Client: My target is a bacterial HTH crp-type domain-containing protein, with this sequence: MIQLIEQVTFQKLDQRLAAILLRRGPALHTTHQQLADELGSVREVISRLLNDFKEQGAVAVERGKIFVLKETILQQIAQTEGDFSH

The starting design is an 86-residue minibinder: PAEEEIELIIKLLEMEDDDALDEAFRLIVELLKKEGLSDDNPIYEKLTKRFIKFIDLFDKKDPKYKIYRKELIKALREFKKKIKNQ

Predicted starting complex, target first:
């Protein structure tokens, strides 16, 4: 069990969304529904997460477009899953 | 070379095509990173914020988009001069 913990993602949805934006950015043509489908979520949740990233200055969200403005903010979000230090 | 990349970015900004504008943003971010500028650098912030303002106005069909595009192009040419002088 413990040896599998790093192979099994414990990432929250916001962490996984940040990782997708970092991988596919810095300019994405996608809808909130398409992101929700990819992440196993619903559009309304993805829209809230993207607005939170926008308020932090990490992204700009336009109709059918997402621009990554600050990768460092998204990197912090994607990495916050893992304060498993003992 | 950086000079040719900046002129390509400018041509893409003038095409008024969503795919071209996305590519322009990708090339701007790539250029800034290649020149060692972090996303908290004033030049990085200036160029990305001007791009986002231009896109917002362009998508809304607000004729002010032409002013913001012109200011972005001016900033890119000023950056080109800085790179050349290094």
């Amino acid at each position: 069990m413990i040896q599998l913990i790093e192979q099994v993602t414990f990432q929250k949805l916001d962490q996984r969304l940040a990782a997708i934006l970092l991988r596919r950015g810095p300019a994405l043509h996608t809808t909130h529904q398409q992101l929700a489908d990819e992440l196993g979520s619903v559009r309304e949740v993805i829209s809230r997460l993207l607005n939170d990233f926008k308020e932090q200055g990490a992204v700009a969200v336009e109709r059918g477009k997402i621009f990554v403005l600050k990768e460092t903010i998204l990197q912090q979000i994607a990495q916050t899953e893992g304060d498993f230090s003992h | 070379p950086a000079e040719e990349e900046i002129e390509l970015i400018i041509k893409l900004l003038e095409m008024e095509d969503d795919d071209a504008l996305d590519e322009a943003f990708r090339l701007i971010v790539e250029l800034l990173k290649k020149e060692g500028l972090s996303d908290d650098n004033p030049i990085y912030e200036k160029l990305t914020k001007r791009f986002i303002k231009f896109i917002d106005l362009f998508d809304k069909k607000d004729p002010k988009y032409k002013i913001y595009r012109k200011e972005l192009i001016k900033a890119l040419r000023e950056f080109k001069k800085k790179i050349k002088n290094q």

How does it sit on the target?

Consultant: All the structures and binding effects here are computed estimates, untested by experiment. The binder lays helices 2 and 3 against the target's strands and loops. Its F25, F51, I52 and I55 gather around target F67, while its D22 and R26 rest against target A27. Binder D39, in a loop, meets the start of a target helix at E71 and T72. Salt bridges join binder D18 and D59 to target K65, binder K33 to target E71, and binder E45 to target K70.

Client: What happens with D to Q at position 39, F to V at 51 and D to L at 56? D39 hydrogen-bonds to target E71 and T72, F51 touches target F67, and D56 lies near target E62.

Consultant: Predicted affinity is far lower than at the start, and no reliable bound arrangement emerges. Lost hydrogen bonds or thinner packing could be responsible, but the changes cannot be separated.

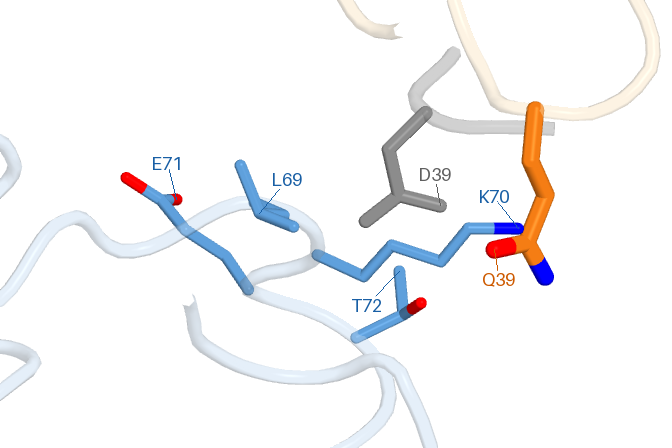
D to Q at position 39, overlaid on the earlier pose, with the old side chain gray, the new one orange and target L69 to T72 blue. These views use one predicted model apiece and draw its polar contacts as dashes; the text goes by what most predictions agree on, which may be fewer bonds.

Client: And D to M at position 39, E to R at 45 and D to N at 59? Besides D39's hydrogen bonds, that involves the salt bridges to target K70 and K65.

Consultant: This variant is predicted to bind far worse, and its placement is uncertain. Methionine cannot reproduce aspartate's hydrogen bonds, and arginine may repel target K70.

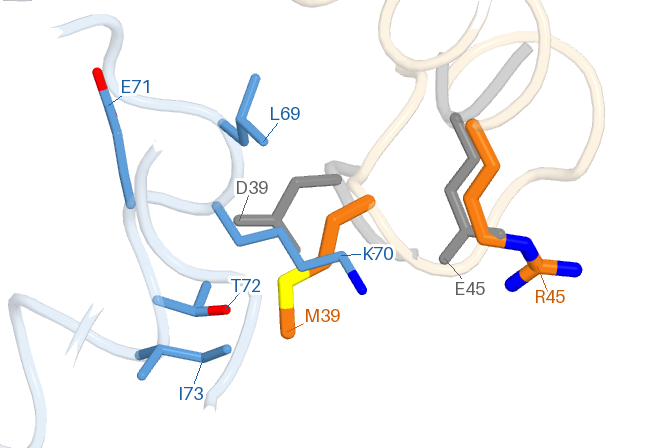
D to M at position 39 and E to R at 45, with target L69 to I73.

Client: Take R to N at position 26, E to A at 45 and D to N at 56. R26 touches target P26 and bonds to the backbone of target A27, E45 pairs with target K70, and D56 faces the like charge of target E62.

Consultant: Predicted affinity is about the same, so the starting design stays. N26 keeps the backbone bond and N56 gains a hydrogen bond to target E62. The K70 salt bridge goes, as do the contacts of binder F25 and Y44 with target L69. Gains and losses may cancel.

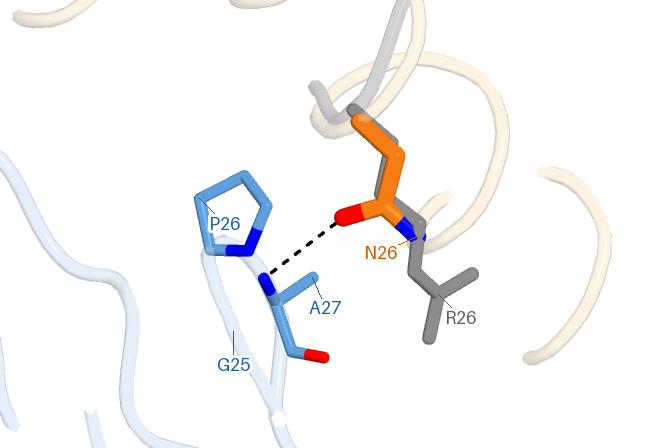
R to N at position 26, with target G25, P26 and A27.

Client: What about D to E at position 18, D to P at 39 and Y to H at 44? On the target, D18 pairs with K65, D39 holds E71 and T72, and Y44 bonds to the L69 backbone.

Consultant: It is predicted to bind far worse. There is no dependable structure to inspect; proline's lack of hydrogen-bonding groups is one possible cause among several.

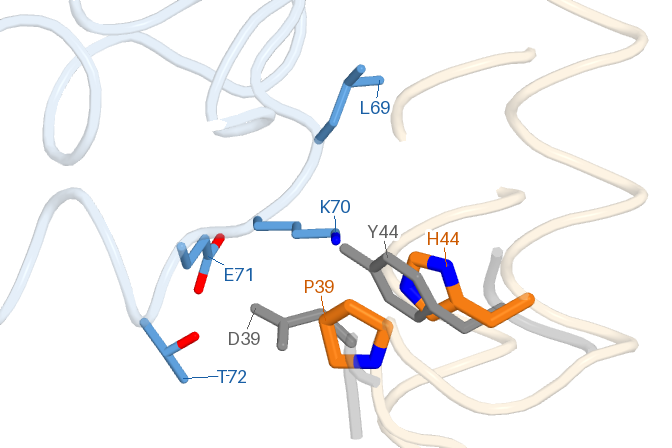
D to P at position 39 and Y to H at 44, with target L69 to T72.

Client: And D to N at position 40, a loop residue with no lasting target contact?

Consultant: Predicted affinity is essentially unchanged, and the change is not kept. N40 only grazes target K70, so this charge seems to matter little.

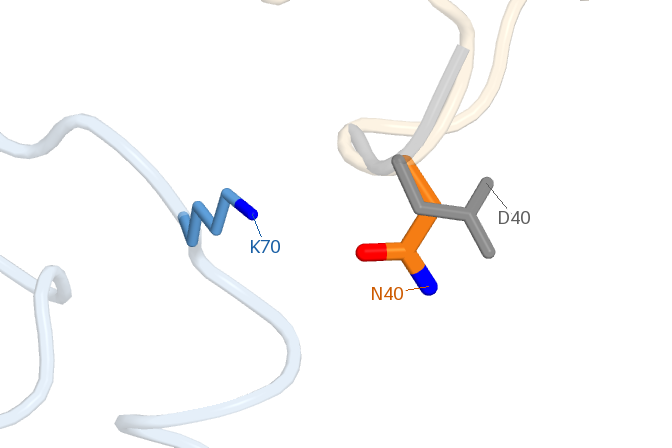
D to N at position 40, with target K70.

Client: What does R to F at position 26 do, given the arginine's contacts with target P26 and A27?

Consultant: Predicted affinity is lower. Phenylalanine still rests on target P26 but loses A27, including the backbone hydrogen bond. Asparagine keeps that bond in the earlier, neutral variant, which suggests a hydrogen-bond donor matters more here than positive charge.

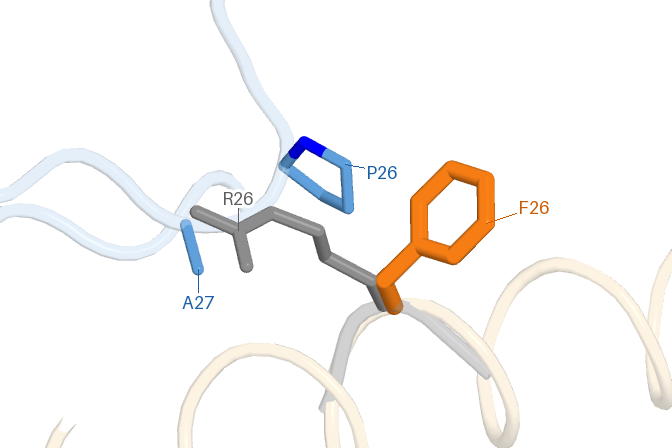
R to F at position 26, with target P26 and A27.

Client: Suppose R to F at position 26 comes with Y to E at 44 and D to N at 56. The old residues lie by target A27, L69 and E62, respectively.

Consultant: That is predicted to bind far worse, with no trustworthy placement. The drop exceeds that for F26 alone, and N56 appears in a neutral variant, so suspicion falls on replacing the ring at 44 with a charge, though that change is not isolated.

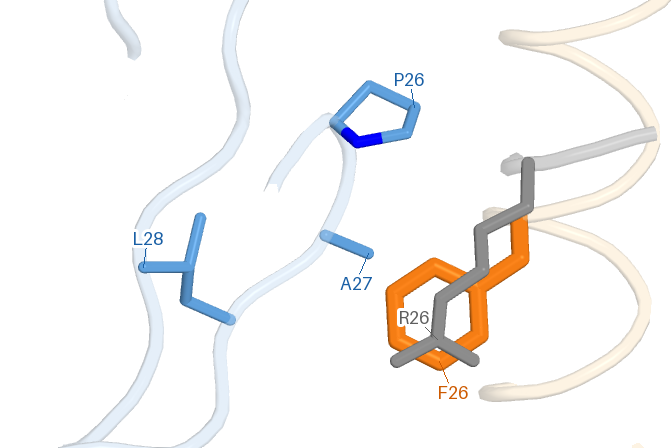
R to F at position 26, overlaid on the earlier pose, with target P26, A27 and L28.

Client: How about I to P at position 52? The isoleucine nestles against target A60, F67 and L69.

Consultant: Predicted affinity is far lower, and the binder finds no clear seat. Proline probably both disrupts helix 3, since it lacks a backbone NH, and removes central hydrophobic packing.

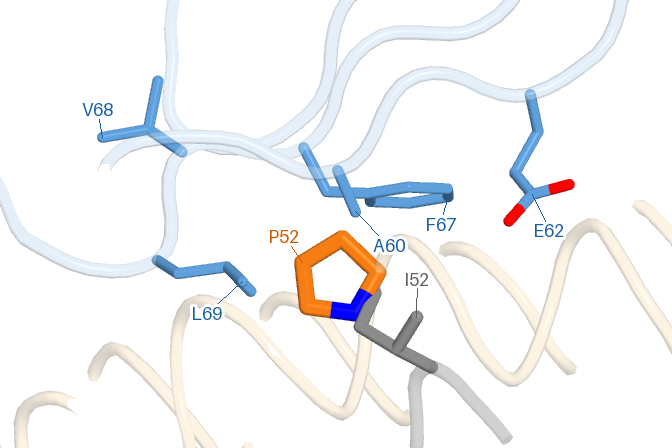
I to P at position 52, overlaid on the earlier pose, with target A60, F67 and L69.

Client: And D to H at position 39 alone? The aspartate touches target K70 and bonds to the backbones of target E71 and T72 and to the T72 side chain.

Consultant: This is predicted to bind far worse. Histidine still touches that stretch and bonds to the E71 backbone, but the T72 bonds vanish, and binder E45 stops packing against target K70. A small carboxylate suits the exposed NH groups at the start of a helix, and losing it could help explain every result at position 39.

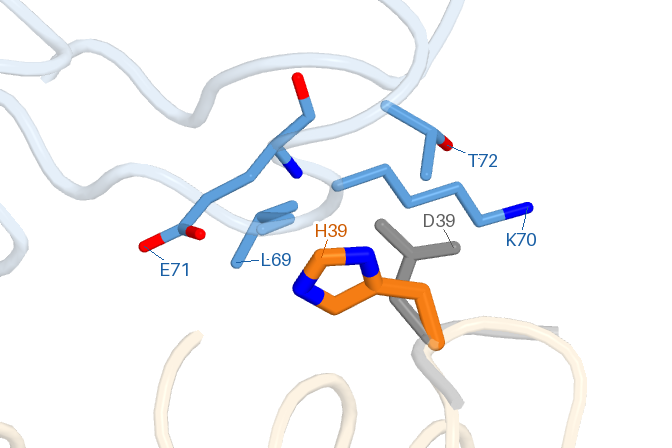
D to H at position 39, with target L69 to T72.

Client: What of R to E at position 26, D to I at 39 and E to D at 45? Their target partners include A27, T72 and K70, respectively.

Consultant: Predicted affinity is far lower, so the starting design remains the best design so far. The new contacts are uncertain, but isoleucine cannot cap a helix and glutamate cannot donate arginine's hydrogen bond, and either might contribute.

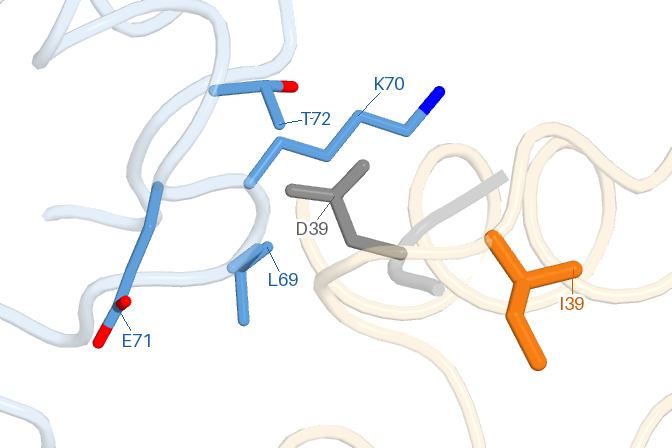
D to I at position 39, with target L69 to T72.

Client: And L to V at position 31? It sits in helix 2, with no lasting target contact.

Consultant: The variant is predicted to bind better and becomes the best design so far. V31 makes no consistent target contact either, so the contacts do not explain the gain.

▸ Directions
Reproduce the entries above exactly, starting at their first line and finishing with the line that contains "Predicted starting complex, target".

▸ Reply to the task
Client: My target is a bacterial HTH crp-type domain-containing protein, with this sequence: MIQLIEQVTFQKLDQRLAAILLRRGPALHTTHQQLADELGSVREVISRLLNDFKEQGAVAVERGKIFVLKETILQQIAQTEGDFSH

The starting design is an 86-residue minibinder: PAEEEIELIIKLLEMEDDDALDEAFRLIVELLKKEGLSDDNPIYEKLTKRFIKFIDLFDKKDPKYKIYRKELIKALREFKKKIKNQ

Predicted starting complex, target first:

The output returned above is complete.